最後にできてしまった大きな蟠りを解消するために、彼らは互いに勇気を出して一歩を踏み出した。その光景を、しっかりと見届けないといけない。
大丈夫、私は君のことを見てるよ、春斗。
「私が春斗にお願いされたのは二つだよ。一つは、”僕一人だと、踏み出した一歩を引いてしまうかもしれないから、しっかりと見ていてほしい”ってこと。そしてもう一つは、”花蓮が一人だと、泣いてしまうかもしれないから、傍にいてあげてほしい”っていうこと」
「……そうなんだ」
フッと笑った花蓮ちゃんは、携帯の画面に視線を戻した。
「優しいなぁ、春斗君。湊がいなかったら、好きになっちゃってたかも」
「如月君には敵わないんでしょう?」
「好きになっちゃったから、当然ね。それに、彼には君がいるもんね」
「え?」
何を言われているのかわからず呆然としてしまうと、花蓮ちゃんは笑って、「なんでもない」と誤魔化した。
この時の言葉の意味は、今はまだ、わからなかった。
◇
「なぁ春斗。俺たちはそんなに信用無かったか?」
絞り出した湊の口調は、何処か悲しそうだった。
親友だと思っていた僕に裏切られ、ショックを隠せないでいるのがわかる。
それに対して、僕は首を横に振った。
「そんなわけないだろ」
「だったら──ッ、いや、いい。俺たちに気疲れがないようにしたいからって、前聞いたもんな」
あくまで冷静に。
少なくとも、今はまだ感情を出して言うべきときじゃない。と、湊は平静を保って続けた。

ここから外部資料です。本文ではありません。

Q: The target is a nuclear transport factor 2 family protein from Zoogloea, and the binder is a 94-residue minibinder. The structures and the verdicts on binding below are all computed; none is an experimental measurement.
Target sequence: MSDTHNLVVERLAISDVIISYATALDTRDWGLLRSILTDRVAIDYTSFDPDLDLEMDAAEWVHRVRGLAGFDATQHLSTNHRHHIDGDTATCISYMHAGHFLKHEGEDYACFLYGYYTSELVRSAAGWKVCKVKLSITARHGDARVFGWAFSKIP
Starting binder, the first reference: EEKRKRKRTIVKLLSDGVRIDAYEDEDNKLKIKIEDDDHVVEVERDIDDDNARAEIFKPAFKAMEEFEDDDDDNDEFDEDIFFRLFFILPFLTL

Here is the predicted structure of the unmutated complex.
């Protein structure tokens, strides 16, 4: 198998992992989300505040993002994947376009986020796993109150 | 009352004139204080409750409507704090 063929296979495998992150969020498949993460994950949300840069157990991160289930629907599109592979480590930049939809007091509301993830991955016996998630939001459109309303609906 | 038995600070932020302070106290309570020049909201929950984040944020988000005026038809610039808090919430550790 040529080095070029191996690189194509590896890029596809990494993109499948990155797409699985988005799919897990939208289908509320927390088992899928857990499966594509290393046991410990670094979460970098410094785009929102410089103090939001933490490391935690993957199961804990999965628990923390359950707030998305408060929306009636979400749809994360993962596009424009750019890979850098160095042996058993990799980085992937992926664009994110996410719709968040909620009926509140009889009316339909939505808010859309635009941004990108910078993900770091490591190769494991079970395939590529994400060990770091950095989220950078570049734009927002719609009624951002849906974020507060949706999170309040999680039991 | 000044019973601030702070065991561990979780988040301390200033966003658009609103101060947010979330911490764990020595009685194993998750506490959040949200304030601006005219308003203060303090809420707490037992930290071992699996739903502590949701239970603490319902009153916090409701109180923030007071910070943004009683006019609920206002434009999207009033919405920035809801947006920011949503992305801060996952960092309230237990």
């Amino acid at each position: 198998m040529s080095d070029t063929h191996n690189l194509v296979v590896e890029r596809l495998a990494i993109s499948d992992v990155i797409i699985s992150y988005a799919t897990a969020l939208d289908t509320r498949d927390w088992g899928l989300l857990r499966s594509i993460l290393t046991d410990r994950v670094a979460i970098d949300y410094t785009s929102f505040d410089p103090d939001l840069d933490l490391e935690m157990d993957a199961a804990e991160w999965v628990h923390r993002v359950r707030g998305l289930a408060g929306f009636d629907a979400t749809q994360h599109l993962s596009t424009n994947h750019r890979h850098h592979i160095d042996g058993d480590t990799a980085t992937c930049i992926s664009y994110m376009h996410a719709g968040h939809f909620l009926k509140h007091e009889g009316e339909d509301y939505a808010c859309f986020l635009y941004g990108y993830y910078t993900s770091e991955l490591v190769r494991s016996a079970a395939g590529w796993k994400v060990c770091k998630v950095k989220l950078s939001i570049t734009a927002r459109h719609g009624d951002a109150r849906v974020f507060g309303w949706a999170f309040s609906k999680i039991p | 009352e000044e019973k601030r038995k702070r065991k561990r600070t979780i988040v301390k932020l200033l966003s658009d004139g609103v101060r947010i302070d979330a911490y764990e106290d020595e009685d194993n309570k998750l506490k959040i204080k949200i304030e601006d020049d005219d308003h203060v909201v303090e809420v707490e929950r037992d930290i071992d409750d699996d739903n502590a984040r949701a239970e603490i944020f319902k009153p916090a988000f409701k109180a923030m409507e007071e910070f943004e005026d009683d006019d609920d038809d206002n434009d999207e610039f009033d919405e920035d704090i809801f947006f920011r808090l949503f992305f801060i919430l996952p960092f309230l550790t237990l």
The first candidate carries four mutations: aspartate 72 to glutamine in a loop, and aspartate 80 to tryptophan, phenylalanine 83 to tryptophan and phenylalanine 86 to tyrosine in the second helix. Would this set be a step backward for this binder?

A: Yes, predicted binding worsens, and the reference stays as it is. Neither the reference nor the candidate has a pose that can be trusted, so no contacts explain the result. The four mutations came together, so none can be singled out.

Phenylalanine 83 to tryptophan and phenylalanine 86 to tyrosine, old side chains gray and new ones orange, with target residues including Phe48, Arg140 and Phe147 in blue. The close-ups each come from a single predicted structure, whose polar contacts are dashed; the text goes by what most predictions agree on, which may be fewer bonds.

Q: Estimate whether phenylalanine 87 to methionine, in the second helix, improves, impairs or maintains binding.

「でも、それでも、俺は嘘を吐かれ続けて、騙され続けたことを良くは思ってない。正直、腹が立ってるのは認める」
「うん。それは僕が全面的に悪いから──」
「でも、嘘を吐かれたこと自体が嫌なんじゃない」
僕の言葉を遮って、湊は言った。
「俺が腹を立ててるのは、俺たちじゃ、お前の不安とか悩みとか、そういう大変なことを共有できないって思われてるってことだ」
想定外のことを言われて唖然としている僕は何も返すことができなかった。
僕自身には、そんなこと思っていたという自覚はない。
だけど、湊からすれば、隠し事をしていた=悩みを分かち合うに値しないということになるらしい。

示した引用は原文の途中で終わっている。